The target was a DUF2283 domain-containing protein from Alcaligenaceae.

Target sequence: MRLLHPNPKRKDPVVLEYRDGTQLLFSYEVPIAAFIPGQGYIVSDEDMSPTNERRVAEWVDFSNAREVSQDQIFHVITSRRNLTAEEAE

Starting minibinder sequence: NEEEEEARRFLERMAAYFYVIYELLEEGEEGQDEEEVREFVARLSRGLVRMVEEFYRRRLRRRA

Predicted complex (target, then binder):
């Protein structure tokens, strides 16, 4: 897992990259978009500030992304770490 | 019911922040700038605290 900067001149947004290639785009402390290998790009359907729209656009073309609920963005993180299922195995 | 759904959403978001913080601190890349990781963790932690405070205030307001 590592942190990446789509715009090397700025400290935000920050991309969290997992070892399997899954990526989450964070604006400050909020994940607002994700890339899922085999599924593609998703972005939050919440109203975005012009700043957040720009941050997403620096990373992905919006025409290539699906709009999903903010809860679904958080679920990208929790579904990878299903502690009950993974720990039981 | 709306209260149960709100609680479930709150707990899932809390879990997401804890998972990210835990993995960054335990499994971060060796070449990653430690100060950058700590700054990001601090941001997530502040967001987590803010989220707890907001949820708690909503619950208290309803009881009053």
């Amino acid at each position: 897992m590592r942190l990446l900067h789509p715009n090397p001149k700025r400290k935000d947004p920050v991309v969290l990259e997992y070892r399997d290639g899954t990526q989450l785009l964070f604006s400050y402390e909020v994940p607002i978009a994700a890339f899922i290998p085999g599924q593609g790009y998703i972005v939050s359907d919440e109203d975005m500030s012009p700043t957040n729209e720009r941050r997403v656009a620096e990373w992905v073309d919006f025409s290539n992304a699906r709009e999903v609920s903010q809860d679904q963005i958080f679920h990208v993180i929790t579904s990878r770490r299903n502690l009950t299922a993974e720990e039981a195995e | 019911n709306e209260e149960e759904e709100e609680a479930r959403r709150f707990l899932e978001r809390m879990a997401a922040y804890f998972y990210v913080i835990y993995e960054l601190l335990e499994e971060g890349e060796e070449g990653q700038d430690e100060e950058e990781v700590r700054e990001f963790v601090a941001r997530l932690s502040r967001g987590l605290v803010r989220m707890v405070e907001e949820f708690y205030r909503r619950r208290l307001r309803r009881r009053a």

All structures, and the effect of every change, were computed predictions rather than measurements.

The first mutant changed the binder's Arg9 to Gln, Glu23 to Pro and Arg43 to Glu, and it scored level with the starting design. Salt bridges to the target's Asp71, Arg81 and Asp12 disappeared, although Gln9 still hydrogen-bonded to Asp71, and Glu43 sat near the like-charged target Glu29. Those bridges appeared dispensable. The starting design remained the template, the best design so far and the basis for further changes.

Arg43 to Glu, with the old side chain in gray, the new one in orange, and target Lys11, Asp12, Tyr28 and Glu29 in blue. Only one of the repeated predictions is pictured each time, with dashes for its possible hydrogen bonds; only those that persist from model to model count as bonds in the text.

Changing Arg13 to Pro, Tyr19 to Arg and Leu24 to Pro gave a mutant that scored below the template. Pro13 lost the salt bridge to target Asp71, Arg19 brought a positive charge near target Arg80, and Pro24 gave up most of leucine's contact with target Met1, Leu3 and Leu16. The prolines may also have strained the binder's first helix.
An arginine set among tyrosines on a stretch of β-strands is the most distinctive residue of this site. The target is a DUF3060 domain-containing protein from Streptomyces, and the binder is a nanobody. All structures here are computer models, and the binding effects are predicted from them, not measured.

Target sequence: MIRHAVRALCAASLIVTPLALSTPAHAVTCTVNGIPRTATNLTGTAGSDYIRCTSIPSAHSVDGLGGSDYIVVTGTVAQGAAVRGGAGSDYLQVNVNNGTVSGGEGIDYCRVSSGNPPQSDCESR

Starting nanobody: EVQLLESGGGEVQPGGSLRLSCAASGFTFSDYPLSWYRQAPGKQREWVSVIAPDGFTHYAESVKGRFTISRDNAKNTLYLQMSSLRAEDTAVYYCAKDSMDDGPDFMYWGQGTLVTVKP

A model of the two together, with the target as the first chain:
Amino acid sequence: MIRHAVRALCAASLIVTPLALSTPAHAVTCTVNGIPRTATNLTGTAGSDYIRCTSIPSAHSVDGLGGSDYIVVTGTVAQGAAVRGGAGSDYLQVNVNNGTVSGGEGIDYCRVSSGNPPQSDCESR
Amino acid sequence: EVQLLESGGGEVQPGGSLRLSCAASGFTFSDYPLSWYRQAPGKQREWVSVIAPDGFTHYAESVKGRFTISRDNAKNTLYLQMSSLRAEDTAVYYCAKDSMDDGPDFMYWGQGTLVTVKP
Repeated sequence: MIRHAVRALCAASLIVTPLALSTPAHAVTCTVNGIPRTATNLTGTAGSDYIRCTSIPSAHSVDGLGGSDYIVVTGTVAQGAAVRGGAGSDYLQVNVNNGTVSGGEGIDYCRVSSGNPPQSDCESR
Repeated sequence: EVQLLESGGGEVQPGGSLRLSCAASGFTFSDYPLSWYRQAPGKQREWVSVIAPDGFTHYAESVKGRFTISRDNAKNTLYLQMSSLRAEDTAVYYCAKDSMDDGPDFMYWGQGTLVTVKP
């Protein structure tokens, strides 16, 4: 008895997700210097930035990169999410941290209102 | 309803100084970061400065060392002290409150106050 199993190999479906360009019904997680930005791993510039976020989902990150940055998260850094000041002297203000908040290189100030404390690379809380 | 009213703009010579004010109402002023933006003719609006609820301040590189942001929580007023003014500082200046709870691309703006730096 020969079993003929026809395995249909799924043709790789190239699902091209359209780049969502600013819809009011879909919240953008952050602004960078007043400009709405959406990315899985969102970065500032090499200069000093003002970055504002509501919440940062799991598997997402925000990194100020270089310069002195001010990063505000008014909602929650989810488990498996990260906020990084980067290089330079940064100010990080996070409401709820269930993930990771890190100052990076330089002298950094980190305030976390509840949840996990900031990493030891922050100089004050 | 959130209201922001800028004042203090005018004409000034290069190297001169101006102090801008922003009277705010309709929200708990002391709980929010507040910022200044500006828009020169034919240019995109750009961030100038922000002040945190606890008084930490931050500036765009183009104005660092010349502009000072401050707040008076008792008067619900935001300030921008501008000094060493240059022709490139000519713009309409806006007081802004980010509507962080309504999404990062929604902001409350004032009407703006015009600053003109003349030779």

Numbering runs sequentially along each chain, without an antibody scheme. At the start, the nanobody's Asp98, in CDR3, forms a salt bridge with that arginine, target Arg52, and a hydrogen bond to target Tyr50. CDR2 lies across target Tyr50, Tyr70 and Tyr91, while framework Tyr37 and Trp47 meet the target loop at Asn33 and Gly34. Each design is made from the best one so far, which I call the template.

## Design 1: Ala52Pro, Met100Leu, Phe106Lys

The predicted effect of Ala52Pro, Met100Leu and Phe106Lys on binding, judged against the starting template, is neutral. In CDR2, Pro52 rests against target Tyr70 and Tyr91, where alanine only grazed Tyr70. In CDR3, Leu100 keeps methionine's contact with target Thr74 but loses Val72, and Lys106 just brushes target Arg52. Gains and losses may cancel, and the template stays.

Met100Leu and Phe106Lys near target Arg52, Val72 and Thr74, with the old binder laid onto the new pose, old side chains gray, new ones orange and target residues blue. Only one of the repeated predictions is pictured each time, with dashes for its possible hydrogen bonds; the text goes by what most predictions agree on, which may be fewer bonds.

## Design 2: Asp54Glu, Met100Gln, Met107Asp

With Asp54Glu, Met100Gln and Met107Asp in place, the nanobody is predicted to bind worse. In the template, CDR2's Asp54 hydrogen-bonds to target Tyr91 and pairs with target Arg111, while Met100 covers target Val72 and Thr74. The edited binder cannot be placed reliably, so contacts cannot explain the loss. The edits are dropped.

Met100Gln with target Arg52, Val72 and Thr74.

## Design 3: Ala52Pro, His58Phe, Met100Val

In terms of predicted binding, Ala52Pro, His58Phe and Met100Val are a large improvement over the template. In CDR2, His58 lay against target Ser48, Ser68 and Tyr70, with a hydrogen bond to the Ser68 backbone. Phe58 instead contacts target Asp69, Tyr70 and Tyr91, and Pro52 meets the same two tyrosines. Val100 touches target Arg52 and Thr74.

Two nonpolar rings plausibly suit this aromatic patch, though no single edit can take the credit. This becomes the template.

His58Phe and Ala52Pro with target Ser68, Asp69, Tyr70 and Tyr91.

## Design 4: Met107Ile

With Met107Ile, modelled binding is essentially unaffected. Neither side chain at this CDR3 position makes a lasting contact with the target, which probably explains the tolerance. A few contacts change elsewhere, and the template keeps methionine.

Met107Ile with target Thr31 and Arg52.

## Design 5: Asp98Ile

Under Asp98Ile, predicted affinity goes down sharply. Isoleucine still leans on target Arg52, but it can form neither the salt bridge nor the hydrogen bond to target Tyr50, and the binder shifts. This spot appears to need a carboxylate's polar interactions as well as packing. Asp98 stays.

• • • • •

● **AIM OF THE TASK**
Beginning with the first line of the listing above, print each line exactly until you have printed the line that contains "16, 4: 897992990259978009500030992304770490".

● **ANSWER SPACE**
The target was a DUF2283 domain-containing protein from Alcaligenaceae.

Target sequence: MRLLHPNPKRKDPVVLEYRDGTQLLFSYEVPIAAFIPGQGYIVSDEDMSPTNERRVAEWVDFSNAREVSQDQIFHVITSRRNLTAEEAE

Starting minibinder sequence: NEEEEEARRFLERMAAYFYVIYELLEEGEEGQDEEEVREFVARLSRGLVRMVEEFYRRRLRRRA

Predicted complex (target, then binder):
């Protein structure tokens, strides 16, 4: 897992990259978009500030992304770490 | 019911922040700038605290 900067001149947004290639785009402390290998790009359907729209656009073309609920963005993180299922195995 | 759904959403978001913080601190890349990781963790932690405070205030307001 590592942190990446789509715009090397700025400290935000920050991309969290997992070892399997899954990526989450964070604006400050909020994940607002994700890339899922085999599924593609998703972005939050919440109203975005012009700043957040720009941050997403620096990373992905919006025409290539699906709009999903903010809860679904958080679920990208929790579904990878299903502690009950993974720990039981 | 709306209260149960709100609680479930709150707990899932809390879990997401804890998972990210835990993995960054335990499994971060060796070449990653430690100060950058700590700054990001601090941001997530502040967001987590803010989220707890907001949820708690909503619950208290309803009881009053």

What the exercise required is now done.